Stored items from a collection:
+---+
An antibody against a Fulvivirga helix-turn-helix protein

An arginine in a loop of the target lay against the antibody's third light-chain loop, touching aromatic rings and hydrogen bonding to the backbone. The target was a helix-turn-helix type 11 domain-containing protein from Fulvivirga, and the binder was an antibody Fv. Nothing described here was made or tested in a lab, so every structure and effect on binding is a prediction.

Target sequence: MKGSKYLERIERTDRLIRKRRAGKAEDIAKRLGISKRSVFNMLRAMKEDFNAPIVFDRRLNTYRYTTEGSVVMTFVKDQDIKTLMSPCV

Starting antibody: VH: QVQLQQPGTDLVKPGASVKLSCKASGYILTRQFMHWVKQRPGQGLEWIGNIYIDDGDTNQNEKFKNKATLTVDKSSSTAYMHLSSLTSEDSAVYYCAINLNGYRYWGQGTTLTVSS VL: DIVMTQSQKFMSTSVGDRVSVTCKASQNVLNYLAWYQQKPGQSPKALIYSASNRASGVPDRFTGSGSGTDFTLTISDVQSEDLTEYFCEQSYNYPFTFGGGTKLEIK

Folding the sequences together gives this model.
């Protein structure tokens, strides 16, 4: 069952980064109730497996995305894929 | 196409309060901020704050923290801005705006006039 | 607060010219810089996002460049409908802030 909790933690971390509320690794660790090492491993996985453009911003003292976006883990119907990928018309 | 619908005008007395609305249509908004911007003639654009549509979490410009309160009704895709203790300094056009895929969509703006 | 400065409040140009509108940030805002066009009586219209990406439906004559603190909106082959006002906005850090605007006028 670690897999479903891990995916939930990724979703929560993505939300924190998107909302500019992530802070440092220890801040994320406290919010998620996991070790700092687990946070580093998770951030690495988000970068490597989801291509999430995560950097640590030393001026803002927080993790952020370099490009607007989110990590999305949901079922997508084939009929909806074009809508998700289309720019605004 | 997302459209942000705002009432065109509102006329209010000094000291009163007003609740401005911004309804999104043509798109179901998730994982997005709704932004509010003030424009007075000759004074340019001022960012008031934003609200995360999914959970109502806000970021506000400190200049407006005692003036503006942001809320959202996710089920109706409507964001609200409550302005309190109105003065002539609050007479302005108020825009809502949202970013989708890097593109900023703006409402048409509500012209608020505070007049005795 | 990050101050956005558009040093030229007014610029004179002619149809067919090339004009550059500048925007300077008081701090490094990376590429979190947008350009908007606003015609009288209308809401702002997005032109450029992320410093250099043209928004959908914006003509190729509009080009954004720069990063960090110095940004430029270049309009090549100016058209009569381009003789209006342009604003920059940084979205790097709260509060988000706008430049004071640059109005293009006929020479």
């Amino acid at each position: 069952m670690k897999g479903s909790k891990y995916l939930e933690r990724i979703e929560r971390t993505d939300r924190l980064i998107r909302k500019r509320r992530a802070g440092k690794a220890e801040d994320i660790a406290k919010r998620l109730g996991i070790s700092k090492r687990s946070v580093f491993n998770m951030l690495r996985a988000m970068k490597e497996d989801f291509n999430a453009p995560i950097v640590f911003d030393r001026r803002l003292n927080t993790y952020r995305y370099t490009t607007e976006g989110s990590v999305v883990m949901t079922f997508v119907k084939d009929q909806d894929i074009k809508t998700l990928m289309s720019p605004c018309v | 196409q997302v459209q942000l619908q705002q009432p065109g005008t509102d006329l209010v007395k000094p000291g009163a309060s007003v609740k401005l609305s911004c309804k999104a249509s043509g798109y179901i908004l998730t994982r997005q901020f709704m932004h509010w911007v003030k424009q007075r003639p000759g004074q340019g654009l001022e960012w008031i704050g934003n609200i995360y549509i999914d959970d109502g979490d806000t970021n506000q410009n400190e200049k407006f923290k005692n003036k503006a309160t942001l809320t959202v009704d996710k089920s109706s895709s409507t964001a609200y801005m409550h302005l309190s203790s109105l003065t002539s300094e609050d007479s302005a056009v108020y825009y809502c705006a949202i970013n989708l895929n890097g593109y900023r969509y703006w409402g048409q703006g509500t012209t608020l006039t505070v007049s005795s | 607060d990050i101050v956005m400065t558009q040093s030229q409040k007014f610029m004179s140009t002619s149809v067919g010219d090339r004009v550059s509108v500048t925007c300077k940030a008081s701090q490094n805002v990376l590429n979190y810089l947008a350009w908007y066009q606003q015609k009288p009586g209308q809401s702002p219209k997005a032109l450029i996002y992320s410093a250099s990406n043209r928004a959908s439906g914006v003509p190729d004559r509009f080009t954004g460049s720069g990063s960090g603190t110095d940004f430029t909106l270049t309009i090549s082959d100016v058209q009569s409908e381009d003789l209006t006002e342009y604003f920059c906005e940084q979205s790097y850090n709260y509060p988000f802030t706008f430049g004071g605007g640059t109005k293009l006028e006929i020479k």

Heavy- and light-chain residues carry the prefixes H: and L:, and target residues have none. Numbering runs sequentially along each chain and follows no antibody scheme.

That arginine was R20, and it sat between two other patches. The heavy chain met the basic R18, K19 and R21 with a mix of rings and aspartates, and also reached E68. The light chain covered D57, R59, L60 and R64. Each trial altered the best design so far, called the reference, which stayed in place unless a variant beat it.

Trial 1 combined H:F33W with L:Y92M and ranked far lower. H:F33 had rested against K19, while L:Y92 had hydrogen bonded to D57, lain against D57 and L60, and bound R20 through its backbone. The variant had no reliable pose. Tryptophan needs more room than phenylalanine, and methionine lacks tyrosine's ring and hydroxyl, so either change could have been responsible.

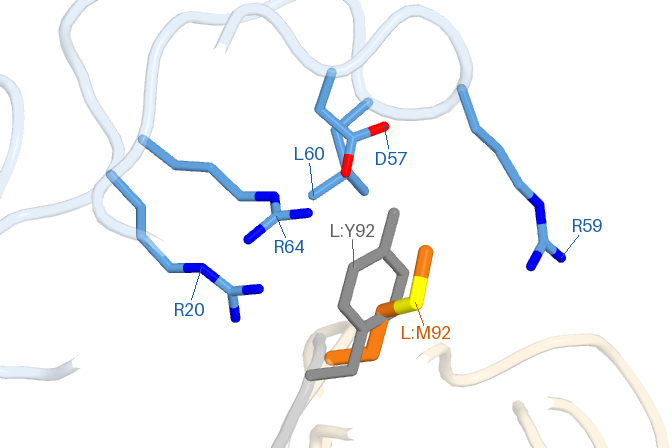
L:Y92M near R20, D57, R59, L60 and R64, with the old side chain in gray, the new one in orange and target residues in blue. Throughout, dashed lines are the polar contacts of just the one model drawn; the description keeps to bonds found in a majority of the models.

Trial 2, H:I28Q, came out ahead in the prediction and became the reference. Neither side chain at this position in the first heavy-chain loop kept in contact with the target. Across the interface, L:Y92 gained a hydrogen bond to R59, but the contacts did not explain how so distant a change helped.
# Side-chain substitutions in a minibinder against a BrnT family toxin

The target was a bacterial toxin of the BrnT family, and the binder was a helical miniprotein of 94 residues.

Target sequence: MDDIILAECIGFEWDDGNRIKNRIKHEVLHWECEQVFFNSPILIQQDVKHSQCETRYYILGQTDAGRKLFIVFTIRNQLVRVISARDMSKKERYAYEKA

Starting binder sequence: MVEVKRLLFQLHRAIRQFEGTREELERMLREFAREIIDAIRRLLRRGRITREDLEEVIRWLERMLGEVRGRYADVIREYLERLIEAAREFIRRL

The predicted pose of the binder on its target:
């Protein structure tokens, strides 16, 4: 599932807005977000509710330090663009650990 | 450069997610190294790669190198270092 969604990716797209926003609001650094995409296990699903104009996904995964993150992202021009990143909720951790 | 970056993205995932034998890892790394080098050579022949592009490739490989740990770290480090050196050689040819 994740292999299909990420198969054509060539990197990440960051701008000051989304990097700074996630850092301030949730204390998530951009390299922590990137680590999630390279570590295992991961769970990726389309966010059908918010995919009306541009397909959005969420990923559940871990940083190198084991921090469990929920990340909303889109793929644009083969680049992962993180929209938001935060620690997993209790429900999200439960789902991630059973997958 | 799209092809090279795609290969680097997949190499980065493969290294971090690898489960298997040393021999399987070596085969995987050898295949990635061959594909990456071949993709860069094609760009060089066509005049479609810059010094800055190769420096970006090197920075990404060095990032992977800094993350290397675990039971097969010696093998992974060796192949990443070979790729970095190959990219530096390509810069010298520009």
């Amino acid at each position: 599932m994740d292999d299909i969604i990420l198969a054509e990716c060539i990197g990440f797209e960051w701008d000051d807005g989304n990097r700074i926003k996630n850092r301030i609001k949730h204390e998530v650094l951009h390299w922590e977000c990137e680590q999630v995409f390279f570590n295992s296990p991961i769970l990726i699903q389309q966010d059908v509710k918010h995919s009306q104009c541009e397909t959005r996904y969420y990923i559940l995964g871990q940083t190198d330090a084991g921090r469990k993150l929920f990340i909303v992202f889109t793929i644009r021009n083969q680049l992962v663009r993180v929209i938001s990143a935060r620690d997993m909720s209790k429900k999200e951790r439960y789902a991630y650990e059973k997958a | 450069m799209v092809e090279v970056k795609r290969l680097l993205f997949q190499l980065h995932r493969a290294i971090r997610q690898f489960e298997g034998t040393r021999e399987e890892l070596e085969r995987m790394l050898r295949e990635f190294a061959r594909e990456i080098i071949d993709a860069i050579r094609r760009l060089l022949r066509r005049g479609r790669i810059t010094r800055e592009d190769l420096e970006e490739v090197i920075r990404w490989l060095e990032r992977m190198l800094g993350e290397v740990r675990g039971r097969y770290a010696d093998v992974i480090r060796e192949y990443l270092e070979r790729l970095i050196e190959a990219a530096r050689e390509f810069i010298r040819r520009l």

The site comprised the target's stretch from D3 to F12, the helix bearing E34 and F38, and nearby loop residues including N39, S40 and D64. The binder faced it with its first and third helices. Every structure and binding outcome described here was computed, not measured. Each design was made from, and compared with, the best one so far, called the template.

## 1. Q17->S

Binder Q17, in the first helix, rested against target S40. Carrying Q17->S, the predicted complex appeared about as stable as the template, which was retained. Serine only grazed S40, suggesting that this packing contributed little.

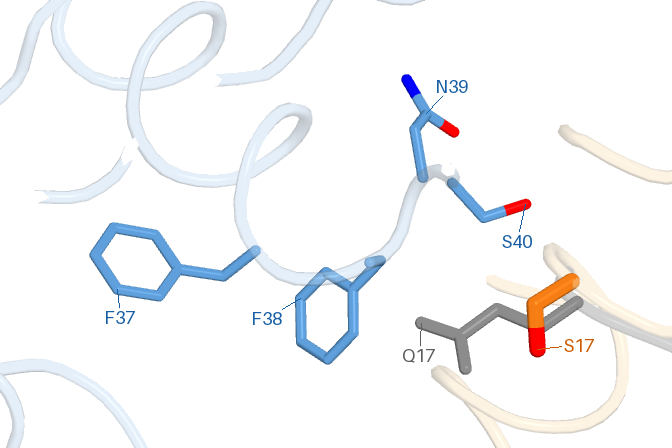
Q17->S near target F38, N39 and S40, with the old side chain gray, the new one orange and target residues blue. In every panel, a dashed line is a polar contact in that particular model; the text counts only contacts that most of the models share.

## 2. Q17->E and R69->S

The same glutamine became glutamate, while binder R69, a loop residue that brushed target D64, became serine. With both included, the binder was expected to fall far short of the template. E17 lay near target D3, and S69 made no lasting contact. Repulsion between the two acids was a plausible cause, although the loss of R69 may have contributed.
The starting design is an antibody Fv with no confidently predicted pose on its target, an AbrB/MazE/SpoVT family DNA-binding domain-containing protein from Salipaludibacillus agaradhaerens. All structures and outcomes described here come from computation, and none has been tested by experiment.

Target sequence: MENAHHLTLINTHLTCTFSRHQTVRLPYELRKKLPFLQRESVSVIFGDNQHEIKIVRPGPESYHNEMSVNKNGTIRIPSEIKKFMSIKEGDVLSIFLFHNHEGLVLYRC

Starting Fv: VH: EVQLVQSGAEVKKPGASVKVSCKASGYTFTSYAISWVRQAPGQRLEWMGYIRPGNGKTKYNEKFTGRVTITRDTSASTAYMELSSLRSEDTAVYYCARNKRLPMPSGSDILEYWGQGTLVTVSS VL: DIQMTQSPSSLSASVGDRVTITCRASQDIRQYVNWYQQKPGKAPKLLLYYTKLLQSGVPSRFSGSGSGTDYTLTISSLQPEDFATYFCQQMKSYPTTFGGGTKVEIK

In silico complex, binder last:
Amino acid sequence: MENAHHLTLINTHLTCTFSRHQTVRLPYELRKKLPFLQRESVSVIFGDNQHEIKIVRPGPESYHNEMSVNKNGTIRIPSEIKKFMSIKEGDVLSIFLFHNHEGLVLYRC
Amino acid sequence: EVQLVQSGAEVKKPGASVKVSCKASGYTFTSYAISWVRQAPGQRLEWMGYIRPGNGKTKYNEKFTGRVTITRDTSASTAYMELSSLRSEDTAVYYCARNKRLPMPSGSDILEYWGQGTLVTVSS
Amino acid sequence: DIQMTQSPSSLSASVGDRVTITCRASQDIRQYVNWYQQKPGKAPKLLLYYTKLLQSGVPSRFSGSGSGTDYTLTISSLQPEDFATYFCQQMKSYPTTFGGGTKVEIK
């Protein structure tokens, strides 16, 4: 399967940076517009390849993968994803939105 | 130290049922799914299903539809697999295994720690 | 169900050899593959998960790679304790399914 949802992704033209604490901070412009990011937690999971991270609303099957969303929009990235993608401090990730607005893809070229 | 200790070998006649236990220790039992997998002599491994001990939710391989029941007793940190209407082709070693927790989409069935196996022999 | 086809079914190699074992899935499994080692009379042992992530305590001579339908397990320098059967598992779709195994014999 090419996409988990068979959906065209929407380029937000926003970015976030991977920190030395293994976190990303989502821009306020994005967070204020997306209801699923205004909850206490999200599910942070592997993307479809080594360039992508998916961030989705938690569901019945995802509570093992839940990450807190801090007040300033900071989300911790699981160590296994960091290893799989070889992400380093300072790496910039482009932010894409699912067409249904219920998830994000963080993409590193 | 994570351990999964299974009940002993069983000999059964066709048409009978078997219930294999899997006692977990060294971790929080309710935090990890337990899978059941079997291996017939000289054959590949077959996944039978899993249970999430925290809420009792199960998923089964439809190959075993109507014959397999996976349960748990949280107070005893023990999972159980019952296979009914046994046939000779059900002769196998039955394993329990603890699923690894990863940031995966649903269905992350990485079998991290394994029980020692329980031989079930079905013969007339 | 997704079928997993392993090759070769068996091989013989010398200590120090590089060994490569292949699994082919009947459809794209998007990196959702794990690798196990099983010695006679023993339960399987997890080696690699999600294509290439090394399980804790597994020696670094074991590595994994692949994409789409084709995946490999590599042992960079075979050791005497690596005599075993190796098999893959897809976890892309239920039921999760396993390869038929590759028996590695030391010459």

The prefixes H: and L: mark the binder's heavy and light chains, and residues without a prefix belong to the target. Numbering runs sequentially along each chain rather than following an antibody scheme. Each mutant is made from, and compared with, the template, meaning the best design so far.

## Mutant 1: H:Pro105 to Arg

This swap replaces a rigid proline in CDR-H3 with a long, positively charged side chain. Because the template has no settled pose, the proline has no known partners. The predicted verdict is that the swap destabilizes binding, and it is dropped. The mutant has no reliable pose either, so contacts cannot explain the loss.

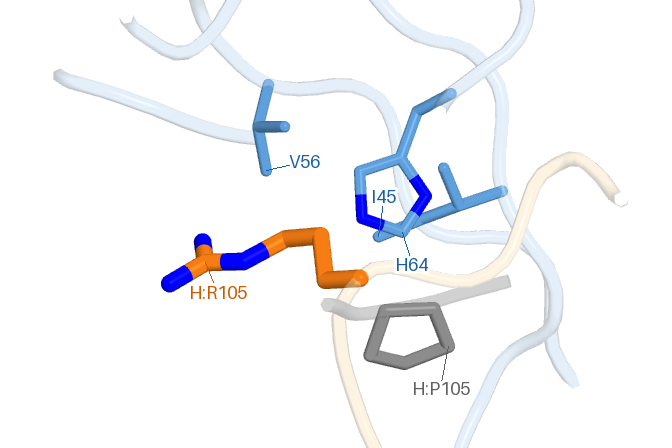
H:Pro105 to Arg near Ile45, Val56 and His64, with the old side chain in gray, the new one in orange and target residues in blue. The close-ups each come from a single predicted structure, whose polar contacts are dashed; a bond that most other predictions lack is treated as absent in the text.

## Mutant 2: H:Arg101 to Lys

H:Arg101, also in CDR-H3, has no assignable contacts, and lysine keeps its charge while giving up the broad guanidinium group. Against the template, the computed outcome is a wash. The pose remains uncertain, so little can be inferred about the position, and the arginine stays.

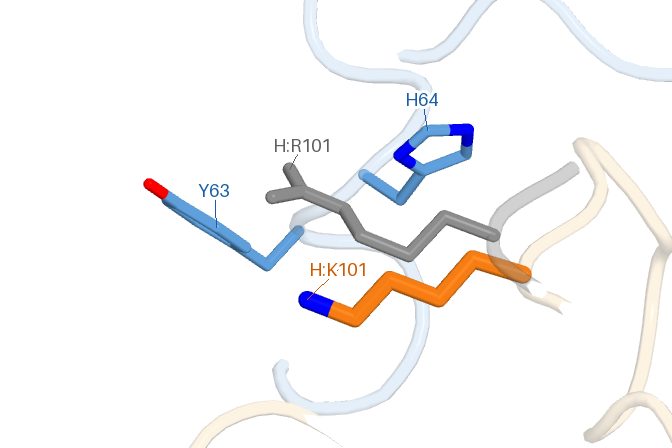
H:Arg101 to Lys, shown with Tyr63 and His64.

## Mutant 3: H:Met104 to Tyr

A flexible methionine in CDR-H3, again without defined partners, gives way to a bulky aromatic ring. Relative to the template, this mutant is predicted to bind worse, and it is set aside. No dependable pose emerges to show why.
+---+
_TASK OBJECTIVE_:
Please print exactly what appears from the first line of the data through the line with "Folding the sequences", including both of those lines and nothing past them.

_RESULT FOR THIS EXERCISE_:
An antibody against a Fulvivirga helix-turn-helix protein

An arginine in a loop of the target lay against the antibody's third light-chain loop, touching aromatic rings and hydrogen bonding to the backbone. The target was a helix-turn-helix type 11 domain-containing protein from Fulvivirga, and the binder was an antibody Fv. Nothing described here was made or tested in a lab, so every structure and effect on binding is a prediction.

Target sequence: MKGSKYLERIERTDRLIRKRRAGKAEDIAKRLGISKRSVFNMLRAMKEDFNAPIVFDRRLNTYRYTTEGSVVMTFVKDQDIKTLMSPCV

Starting antibody: VH: QVQLQQPGTDLVKPGASVKLSCKASGYILTRQFMHWVKQRPGQGLEWIGNIYIDDGDTNQNEKFKNKATLTVDKSSSTAYMHLSSLTSEDSAVYYCAINLNGYRYWGQGTTLTVSS VL: DIVMTQSQKFMSTSVGDRVSVTCKASQNVLNYLAWYQQKPGQSPKALIYSASNRASGVPDRFTGSGSGTDFTLTISDVQSEDLTEYFCEQSYNYPFTFGGGTKLEIK

Folding the sequences together gives this model.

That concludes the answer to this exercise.